Chaque mois le CDES vous propose dans Jurisport l’expression d’un point de vue sur un sujet d’actualité du secteur du sport !
Pour ce numéro, retrouvez Jean-Pierre Karaquillo, Directeur scientifique, professeur émérite CDES, Université de limoges et Franck Lagarde, CDES.
Rêvons à une régulation juridique appropriée de l'activité d'intermédiaire sportif
Une régulation juridique de l’activité d’intermédiaire sportif, en tant que profession réglementée, est-elle réaliste ?
De nombreux acteurs institutionnels du sport, tels des pouvoirs publics nationaux ainsi que d’imposantes fédérations sportives internationales, l’ont jugé nécessaire. Mais sa mise en œuvre s’avère délicate dès lors que l’ambition est d’encadrer par des textes nationaux de portée circonscrite à un territoire ou par des règlements de fédérations sportives internationales uniquement applicables à chaque discipline considérée, une pratique universelle sans réelles frontières, éparpillée, plus ou moins ouvertement, dans la quasi-totalité des sports où se sont installées des relations contractuelles de travail rémunérées entre sportifs, entraîneurs sportifs et bénéficiaires de leurs services.
L’expérience française qui découle de la réglementation de l’accès et de l’exercice de l’activité d’intermédiaire du sport, dont l’application est déléguée aux fédérations sportives nationales et, en partie, au Comité national olympique et sportif français, en constitue une puissante expression.
Que constate-t-on en effet ? Assurément une tenace volonté, depuis 1992, du législateur français à façonner méthodiquement et à petits pas, en 2000, 2010, 2011, 2012, 2017, un dispositif visant à moraliser une telle pratique. Et, aussi, cependant malgré cela, le déploiement et la fermeté des ressentiments des intermédiaires sportifs, licenciés conscients de leurs devoirs professionnels, de même que des désenchantements latents des membres des commissions fédérales nationales d’agents sportifs en présence des failles et des dérives, pour eux, incontrôlables, en vue de mener à bien les tâches qui leur sont dévolues.

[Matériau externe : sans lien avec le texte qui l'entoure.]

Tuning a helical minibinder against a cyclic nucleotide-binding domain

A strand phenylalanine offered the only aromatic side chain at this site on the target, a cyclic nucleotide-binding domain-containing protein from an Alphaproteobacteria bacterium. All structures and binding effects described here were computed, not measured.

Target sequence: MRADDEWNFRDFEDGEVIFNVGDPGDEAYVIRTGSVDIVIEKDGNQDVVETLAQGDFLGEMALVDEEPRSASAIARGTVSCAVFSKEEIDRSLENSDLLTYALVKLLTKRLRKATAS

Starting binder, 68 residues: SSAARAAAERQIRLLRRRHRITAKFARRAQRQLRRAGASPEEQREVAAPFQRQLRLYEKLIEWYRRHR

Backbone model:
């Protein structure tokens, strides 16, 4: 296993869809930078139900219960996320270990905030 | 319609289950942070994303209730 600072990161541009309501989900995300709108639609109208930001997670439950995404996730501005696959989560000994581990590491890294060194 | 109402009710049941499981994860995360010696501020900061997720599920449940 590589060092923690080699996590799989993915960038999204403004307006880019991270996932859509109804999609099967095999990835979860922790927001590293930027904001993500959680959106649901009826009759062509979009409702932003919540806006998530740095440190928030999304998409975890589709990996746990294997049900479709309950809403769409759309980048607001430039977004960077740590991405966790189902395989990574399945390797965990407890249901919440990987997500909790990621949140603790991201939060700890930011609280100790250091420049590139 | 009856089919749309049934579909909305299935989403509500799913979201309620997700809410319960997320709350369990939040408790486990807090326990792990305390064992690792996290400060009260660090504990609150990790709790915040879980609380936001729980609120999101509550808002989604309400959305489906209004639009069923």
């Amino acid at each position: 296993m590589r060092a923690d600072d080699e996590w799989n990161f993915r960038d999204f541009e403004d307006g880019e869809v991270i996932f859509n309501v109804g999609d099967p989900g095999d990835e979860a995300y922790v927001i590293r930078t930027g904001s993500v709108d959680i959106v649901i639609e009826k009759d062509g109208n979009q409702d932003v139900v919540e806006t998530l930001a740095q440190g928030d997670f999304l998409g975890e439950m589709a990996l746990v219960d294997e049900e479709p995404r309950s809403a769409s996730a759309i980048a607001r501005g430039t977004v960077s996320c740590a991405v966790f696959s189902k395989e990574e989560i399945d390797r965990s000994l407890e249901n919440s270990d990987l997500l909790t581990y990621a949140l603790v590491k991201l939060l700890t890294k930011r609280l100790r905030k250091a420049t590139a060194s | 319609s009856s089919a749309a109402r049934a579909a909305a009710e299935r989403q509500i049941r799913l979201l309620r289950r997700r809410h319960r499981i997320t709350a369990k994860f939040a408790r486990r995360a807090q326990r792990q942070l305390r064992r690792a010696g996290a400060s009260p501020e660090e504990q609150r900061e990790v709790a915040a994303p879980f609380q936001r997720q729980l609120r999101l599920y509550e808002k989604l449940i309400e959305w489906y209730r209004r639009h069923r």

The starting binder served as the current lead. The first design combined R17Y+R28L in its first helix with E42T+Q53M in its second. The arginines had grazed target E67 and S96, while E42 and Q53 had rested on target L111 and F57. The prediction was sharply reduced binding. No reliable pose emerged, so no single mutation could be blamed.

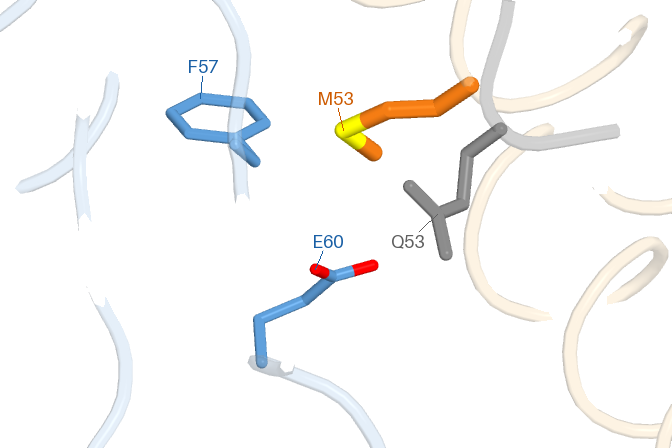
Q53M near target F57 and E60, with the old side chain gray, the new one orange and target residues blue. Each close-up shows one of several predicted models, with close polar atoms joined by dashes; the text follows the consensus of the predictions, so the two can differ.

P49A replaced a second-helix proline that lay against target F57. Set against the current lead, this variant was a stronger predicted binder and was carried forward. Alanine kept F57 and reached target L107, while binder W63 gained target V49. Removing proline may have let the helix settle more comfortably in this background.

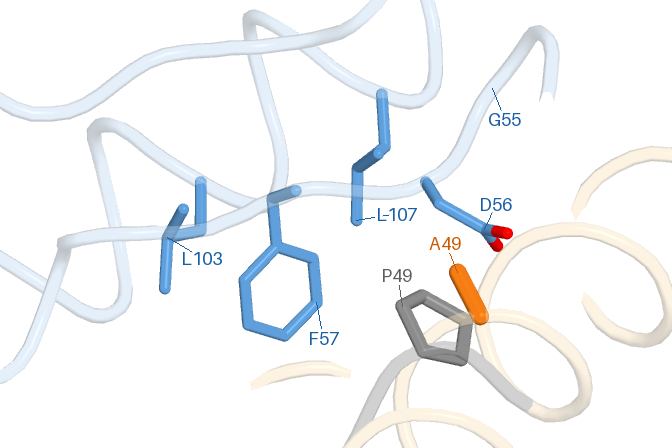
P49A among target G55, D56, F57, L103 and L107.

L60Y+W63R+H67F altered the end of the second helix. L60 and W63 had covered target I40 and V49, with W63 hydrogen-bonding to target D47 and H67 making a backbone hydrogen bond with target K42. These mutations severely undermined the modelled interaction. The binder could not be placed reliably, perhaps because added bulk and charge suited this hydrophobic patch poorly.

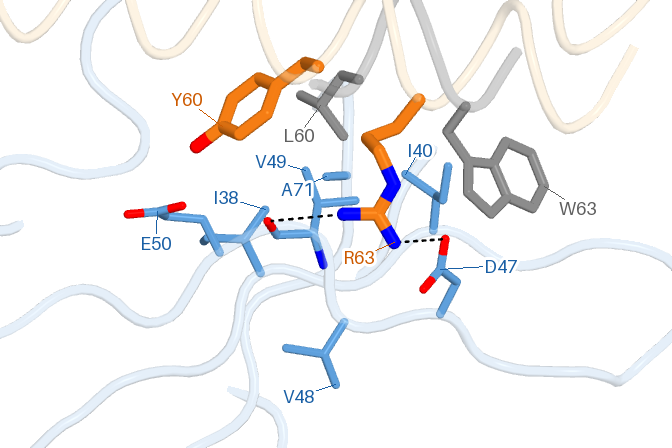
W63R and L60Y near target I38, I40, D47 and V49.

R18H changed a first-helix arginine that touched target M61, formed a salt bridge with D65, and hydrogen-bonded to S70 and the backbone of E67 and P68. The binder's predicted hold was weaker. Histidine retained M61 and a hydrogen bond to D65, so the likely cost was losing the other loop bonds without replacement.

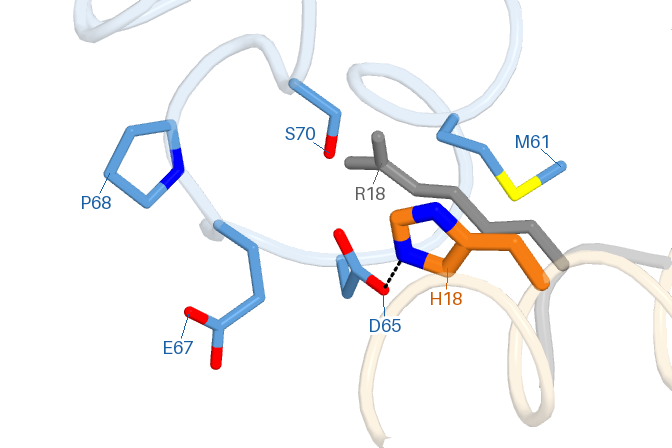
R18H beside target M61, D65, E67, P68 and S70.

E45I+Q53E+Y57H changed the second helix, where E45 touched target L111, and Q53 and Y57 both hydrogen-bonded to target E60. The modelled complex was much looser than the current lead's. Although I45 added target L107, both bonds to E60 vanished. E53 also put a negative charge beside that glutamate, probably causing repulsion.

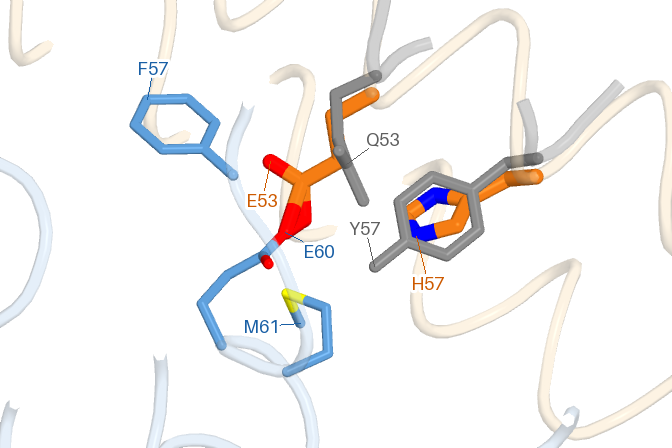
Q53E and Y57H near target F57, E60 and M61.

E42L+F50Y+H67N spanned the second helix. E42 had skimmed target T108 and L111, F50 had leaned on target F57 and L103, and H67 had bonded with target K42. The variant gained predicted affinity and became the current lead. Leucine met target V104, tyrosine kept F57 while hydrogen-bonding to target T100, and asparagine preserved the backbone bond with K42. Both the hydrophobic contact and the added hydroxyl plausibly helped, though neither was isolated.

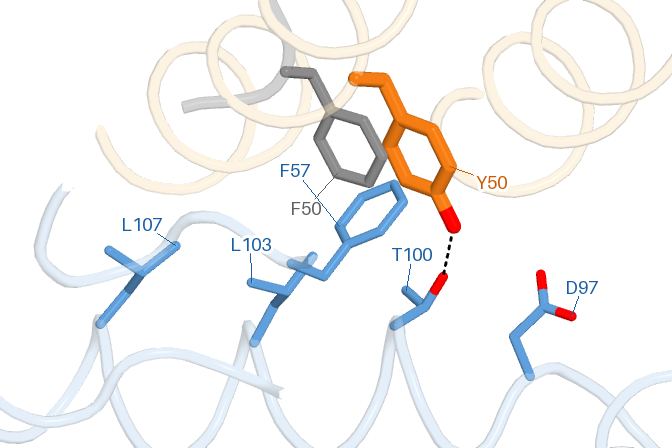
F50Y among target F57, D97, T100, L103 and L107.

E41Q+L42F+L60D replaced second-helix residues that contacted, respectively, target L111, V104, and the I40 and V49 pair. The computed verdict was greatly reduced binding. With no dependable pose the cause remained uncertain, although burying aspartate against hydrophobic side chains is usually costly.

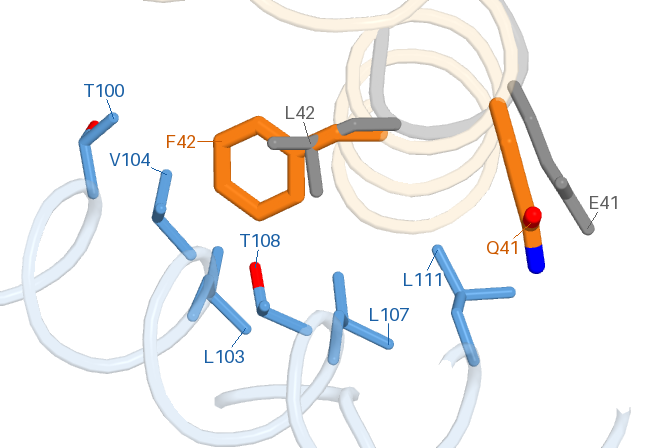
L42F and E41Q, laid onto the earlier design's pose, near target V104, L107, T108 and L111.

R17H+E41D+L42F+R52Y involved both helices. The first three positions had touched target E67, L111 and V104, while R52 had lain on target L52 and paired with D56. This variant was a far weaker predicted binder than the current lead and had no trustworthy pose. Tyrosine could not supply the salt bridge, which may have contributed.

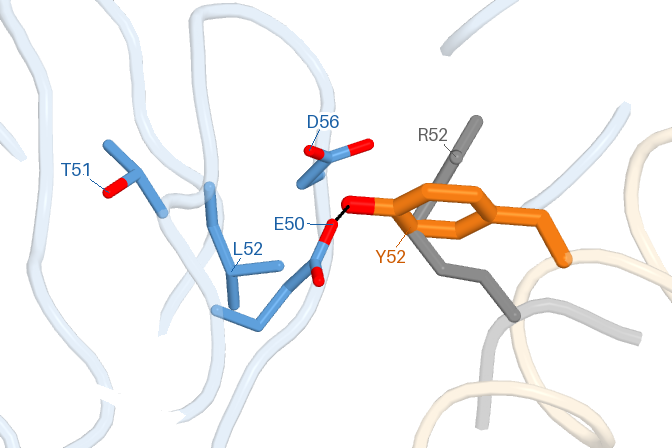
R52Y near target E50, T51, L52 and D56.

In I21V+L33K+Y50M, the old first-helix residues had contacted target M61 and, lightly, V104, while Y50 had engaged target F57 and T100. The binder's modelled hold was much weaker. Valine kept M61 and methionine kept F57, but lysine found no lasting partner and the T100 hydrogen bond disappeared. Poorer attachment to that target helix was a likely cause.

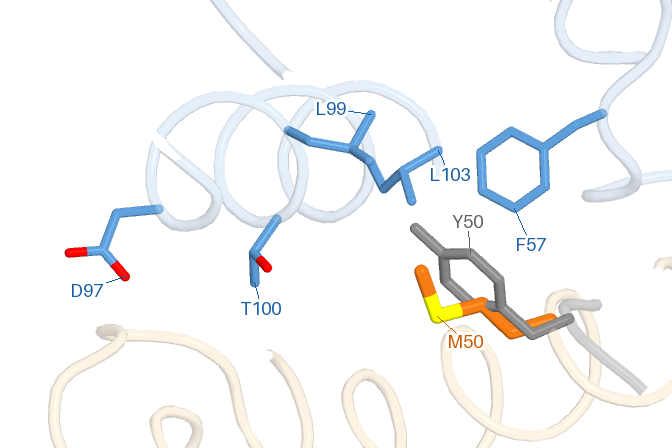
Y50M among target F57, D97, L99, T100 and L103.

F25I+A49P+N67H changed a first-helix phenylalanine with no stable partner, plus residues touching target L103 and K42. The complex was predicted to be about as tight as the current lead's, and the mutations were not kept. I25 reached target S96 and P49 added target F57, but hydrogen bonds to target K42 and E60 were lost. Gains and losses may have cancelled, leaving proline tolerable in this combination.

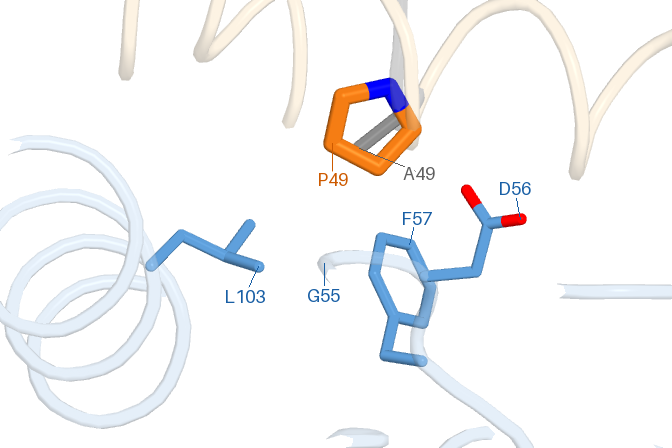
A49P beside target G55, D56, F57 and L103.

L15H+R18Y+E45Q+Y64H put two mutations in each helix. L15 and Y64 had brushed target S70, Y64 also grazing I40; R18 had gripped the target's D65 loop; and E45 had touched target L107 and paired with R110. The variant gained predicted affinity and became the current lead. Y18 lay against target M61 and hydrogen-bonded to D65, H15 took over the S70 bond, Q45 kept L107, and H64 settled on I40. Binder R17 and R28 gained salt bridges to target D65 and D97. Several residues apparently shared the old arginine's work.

Qu’espérer alors ? Certainement, à l’avenir, idéalement, une coopération entre les gouvernements des États et le Mouvement sportif international, en vue de réglementer, pertinemment, ce phénomène transnational qu’est l’activité d’intermédiaire du sport. Pour ce faire, en l’adaptant aux situations particulières relatives au recrutement par les clubs des sportifs – joueurs et entraîneurs – le système et les procédures, construits par étapes, avec minutie, pour lutter contre le dopage ne peuvent être qu’inspirants.
Il reste qu’en attente, pour l’heure, s’impose une concertation active entre les ministères chargés des Sports, de la Justice et des Finances et le mouvement sportif français. Démunies en moyens humains et en moyens opérationnels décisifs afin de réaliser les missions que leur ont confiées les autorités ministérielles chargées des sports, les commissions fédérales d’agents sportifs n’ont pas d’atouts suffisants pour satisfaire à la finalité de leurs fonctions. En effet, seuls les intermédiaires sportifs licenciés, les joueurs, les entraîneurs, les dirigeants juridiquement rattachés aux fédérations sportives nationales dont ils dépendent relèvent de leur pouvoir disciplinaire. Pour les autres, divers et nombreux qui s’intègrent, anarchiquement et abusivement, dans la sphère de l’intermédiation sportive, les fédérations sportives sont désarmées. Il est pourtant vital que le ministère de la Justice leur «prête main», notamment en nommant un Procureur général affecté aux affaires du sport et en sollicitant des délégations spéciales de Tracfin par le ministère de l’Économie et des Finances.
À défaut, il est à craindre que « la régulation à la française » de l’activité d’intermédiaire sportif demeure ni apaisante ni sécurisante et que les tensions et les sentiments d’impuissance qui se développent donnent naissance à une dérégulation de fait partielle et, qu’en définitive, se trace inexorablement la route d’une dérégulation de l’activité d’intermédiaire du sport.